Let's see. How are we gonna spin this disaster in the pool? We could try denial and blame shifting, I guess. Something like: "Yeah, well, Americans just buy their gold medals by the truckload and the Russians have still got those secret KGB drug labs and the French are sending coded messages in all those French language announcements we keep hearing and . . . and . . . "
But what the hell. They all jumped in the pool and swam up and down really fast. End of story.
The unbeatable Australian men's 100-metre relay team just proved themselves to be eminently beatable, after all, by jumping in the same pool and swimming up and down slightly less fast than normal.
James "the Missile" Magnussen seems to be copping the worst of the blame – and not just because he has the most convenient nickname for overworked headline writers ("The Missile hits home", "The Missile fizzles", "The Missile self destructs").
He's copping it because he hopped in the pool first and swam up and down in a personal least best time that left his teammates splashing about ineffectually to catch up.
But he's also copping it because we, the media, and we, the world's second most obese nation, had unrealistic expectations. And he's copping it because the harshest critic Magnussen has is the same hapless dud who jumped in the pool first and swam up and down – himself.
For a nation of fatties and couch potatoes – really, we are, there are statistics to prove it – we're mighty quick to judge, aren't we?
We're quick to judge Leisel Jones, who could probably swim two or three laps of an Olympic pool in the time it took us to drag our fish-white, beer-bloated carcasses across the width of an inflatable kiddy pool.
We're quick to judge Stephanie Rice, who has trained from dawn to dusk for months with a mangled shoulder, while we couldn't be arsed crawling out of bed in the morning unless it was to inhale an extra large choc-chip muffin and world record-sized milky-cino.
And we're quick to judge James Magnussen because he hopped in a pool and swam up and down a bit too slowly and then had the gall to be visibly pissed off by it. To be a "poor loser". To fall from, ahem, Olympian heights, down into the realm of the merely mortal.
(Not to our level of mortality, of course. He'd have to give up training hundreds of hours a week for that and take on a strenuous program of not doing very much while sitting in front of the TV, eating lamingtons sprinkled with pork rinds.)
Magnussen was right to be shattered and confused and angry. He was beaten fairly by better men on the day but he knew that he could have been so much better, too. Losing gracefully is the preserve of those who have done their best and he didn't. Nowhere near it. If he is to feel that he has earned the time and money spent on him by coaches and teammates, by his sponsors, by us and, most importantly, by himself, he has to get back in that pool and swim his very best.

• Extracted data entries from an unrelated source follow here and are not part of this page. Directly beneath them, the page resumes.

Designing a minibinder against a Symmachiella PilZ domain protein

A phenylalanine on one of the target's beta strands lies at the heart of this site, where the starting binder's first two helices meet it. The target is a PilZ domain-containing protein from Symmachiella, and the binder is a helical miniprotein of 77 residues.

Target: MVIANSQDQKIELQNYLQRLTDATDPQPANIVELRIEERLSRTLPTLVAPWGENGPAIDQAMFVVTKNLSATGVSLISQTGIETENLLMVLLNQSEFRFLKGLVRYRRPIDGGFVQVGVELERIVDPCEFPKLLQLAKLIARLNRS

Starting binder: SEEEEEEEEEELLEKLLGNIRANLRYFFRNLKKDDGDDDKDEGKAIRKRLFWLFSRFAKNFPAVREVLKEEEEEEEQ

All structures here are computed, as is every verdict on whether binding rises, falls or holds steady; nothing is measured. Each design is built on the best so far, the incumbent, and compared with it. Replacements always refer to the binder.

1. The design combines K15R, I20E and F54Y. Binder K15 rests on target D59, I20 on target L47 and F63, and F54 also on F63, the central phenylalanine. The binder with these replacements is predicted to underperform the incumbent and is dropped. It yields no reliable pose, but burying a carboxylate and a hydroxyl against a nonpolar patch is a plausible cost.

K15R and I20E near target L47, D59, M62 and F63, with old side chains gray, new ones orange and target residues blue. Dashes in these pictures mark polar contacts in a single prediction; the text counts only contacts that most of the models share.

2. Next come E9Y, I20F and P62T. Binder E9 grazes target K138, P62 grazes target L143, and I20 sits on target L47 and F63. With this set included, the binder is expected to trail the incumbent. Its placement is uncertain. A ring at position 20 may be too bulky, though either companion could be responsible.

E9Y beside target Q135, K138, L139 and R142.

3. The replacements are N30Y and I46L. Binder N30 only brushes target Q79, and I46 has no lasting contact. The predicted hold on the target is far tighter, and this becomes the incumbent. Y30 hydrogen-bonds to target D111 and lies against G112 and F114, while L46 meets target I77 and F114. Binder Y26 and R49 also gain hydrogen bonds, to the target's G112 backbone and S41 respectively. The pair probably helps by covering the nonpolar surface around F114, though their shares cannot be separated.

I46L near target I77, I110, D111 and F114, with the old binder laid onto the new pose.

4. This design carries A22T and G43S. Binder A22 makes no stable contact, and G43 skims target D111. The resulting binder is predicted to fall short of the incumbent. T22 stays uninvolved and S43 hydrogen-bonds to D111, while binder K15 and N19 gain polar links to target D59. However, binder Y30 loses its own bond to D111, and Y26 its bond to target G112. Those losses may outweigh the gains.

Maybe he wins, maybe he gets beaten. But he would at least then have earned the right to be a gracious loser.
By the time these Games are over, it might be a lesson we'll all have to take in. Perhaps the expectations weighing so heavily on the swimmers and visible in their faces in post-swim interviews aren't because we all expected them to win every race but because we suspected they might not this time.

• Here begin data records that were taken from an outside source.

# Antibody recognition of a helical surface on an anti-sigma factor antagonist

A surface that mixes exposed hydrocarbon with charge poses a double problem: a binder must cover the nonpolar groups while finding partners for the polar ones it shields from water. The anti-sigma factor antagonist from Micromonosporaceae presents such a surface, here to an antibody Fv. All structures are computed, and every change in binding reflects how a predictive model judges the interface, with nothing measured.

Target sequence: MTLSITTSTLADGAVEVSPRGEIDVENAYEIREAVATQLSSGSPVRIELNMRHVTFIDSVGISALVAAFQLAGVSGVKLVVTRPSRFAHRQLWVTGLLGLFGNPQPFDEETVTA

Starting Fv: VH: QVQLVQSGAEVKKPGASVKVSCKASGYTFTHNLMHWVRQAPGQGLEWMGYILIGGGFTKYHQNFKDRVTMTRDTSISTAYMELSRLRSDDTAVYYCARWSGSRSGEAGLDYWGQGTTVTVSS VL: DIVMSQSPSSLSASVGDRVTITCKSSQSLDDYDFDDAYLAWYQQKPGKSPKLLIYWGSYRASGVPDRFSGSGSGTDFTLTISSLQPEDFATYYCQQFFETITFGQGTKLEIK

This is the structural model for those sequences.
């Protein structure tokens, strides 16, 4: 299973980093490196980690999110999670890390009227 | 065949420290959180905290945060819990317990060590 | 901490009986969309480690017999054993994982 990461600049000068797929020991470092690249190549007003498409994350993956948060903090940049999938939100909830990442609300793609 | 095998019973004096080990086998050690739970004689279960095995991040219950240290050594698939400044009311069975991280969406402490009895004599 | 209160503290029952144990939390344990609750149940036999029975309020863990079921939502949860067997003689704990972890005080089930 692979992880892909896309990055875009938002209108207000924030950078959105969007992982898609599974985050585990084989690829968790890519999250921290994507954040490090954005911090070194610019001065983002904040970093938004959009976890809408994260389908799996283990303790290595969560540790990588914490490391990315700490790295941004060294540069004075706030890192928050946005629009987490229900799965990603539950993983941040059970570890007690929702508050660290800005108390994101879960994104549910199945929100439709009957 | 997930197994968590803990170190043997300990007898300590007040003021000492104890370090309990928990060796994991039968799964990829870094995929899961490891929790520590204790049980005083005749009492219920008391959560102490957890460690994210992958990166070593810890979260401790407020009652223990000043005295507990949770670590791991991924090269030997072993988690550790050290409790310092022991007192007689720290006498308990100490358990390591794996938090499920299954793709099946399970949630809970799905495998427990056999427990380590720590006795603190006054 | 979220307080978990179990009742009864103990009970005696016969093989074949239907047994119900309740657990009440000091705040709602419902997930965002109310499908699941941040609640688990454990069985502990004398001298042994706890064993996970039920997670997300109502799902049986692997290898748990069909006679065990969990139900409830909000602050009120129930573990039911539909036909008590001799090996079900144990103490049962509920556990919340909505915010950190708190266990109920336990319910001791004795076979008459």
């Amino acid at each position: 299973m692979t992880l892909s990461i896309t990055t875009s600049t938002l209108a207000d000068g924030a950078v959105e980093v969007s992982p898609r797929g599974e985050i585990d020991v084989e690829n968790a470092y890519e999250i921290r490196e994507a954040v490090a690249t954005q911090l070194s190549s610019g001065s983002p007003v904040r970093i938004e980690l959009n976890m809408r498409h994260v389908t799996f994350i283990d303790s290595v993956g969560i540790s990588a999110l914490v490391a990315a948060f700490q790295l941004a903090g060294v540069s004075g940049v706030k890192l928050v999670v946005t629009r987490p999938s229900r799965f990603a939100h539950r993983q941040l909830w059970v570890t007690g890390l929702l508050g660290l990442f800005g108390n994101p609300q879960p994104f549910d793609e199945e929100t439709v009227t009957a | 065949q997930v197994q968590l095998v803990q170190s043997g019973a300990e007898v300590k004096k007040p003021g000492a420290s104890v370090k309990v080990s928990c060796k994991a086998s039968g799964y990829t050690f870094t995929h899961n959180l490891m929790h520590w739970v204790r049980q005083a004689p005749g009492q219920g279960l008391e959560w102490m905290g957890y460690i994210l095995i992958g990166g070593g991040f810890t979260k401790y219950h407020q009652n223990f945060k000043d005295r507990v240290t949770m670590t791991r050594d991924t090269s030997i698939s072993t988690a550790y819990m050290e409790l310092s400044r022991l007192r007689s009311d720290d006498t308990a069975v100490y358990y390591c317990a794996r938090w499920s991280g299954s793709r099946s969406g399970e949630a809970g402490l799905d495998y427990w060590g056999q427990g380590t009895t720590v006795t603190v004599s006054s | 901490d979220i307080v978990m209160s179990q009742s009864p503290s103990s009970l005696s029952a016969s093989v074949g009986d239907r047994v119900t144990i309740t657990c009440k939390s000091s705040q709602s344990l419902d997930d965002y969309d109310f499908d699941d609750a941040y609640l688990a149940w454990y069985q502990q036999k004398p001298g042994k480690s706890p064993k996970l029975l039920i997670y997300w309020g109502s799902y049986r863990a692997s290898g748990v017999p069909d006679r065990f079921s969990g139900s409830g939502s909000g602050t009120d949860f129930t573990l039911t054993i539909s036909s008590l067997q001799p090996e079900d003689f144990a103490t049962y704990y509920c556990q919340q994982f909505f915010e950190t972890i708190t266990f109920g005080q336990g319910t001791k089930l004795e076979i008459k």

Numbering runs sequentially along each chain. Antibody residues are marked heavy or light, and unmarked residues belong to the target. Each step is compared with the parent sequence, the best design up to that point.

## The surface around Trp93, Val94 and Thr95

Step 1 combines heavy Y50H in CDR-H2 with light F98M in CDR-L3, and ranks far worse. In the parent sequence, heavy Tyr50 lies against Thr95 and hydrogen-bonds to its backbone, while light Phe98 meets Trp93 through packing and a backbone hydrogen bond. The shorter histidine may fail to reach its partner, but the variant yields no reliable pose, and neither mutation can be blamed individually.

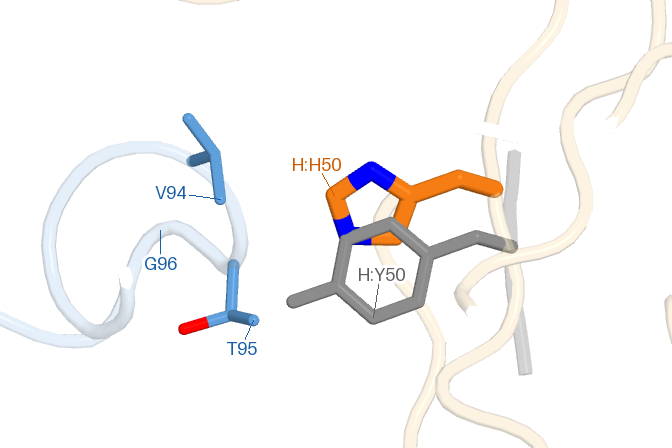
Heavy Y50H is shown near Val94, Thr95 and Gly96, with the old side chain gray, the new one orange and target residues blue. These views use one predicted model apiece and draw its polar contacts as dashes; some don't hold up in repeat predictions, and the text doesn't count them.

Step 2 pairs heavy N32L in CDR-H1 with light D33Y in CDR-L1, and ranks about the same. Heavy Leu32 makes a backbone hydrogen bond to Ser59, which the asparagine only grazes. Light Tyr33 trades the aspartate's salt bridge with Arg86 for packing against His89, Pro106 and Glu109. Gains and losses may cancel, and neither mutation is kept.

It's been a long while since the Olympic torch burned over Sydney. The massive boost to our sporting stocks from that event has passed and we need to let go and move on. Our swimmers, especially the women, have always made us feel more significant than we are.
It's not the fault of Magnussen, or Jones, or any of our athletes when they're beaten by opponents who were simply better than them on the day. They're trying their hardest, even if they're not doing their best.